╭─ WORKING DATA

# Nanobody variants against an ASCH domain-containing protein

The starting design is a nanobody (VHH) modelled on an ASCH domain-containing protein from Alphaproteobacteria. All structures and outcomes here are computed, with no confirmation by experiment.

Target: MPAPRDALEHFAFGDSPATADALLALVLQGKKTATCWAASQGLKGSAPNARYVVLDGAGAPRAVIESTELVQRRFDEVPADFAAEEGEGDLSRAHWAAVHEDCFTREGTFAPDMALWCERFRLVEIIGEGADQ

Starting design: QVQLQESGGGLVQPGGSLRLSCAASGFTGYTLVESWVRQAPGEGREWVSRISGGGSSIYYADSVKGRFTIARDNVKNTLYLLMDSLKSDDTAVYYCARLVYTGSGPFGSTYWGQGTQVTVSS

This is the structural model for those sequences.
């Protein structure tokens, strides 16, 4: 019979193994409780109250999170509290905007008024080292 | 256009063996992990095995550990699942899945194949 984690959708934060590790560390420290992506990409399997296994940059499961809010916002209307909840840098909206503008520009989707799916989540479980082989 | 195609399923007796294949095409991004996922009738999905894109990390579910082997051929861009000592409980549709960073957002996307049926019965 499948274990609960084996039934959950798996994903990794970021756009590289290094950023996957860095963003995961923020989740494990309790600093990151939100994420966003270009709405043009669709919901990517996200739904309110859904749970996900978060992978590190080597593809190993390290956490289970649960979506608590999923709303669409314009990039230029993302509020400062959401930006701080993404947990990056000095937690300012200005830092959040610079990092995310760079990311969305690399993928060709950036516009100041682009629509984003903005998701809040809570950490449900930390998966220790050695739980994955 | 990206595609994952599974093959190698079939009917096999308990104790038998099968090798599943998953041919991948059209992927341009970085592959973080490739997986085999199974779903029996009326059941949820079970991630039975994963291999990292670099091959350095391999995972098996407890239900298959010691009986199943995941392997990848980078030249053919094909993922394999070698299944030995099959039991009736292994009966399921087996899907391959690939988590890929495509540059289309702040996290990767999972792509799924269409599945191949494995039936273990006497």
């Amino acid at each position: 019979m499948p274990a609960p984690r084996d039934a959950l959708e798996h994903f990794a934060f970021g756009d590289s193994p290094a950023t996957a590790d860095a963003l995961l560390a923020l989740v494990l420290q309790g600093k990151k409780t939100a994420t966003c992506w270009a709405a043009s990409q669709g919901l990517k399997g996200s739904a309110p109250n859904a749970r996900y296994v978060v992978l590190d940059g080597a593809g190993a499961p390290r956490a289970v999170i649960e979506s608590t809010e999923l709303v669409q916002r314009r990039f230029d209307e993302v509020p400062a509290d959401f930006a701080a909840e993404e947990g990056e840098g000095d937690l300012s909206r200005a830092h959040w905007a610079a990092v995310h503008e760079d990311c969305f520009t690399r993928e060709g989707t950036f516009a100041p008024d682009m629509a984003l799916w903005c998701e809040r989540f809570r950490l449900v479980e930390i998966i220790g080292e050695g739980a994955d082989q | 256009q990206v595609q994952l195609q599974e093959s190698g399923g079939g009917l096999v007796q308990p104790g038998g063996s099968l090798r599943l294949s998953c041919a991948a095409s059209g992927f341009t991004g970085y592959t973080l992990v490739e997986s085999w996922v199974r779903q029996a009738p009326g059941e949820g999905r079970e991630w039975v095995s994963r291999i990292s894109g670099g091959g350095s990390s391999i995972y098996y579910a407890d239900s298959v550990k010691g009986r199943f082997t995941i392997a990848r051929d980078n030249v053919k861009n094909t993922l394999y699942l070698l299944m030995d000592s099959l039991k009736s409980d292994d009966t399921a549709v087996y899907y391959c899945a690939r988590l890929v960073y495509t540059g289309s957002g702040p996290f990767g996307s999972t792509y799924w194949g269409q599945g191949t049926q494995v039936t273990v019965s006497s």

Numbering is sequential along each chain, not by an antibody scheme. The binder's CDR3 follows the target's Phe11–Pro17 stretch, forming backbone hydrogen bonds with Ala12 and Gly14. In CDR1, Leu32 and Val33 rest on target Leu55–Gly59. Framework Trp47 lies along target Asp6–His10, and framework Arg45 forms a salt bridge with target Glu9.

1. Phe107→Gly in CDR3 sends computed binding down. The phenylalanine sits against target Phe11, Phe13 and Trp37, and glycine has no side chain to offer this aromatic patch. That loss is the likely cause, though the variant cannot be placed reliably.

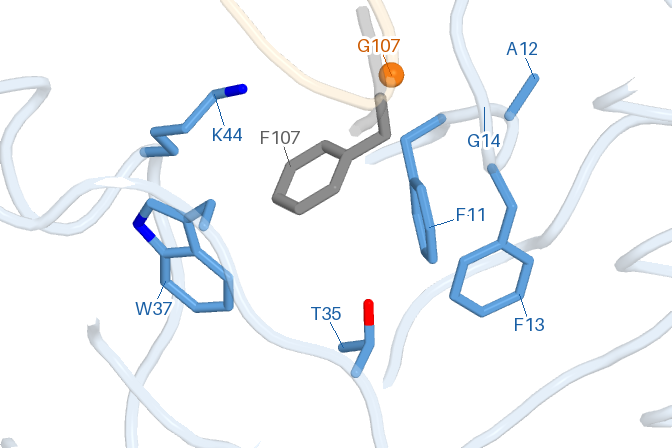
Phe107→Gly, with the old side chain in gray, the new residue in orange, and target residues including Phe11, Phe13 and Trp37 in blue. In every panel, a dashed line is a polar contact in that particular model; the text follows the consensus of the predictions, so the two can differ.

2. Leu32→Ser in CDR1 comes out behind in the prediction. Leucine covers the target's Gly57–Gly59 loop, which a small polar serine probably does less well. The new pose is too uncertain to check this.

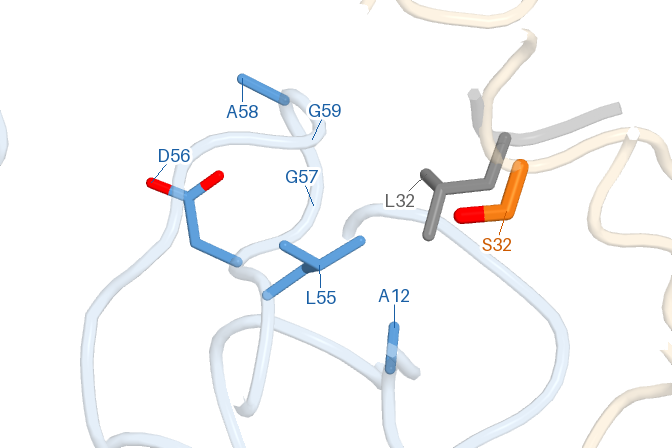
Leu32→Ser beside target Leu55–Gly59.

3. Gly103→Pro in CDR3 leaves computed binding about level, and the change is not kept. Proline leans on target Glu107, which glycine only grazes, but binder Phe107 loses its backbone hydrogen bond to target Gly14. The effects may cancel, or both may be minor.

╰─

## WHAT YOU NEED TO DO
After locating "1. Phe107→Gly in" and "Leu32→Ser beside target Leu55–Gly59." in the records above, return exactly the line holding each one and every line between them; leave out the pictures.

## OUTPUT OF THE EXERCISE
1. Phe107→Gly in CDR3 sends computed binding down. The phenylalanine sits against target Phe11, Phe13 and Trp37, and glycine has no side chain to offer this aromatic patch. That loss is the likely cause, though the variant cannot be placed reliably.

Phe107→Gly, with the old side chain in gray, the new residue in orange, and target residues including Phe11, Phe13 and Trp37 in blue. In every panel, a dashed line is a polar contact in that particular model; the text follows the consensus of the predictions, so the two can differ.

2. Leu32→Ser in CDR1 comes out behind in the prediction. Leucine covers the target's Gly57–Gly59 loop, which a small polar serine probably does less well. The new pose is too uncertain to check this.

Leu32→Ser beside target Leu55–Gly59.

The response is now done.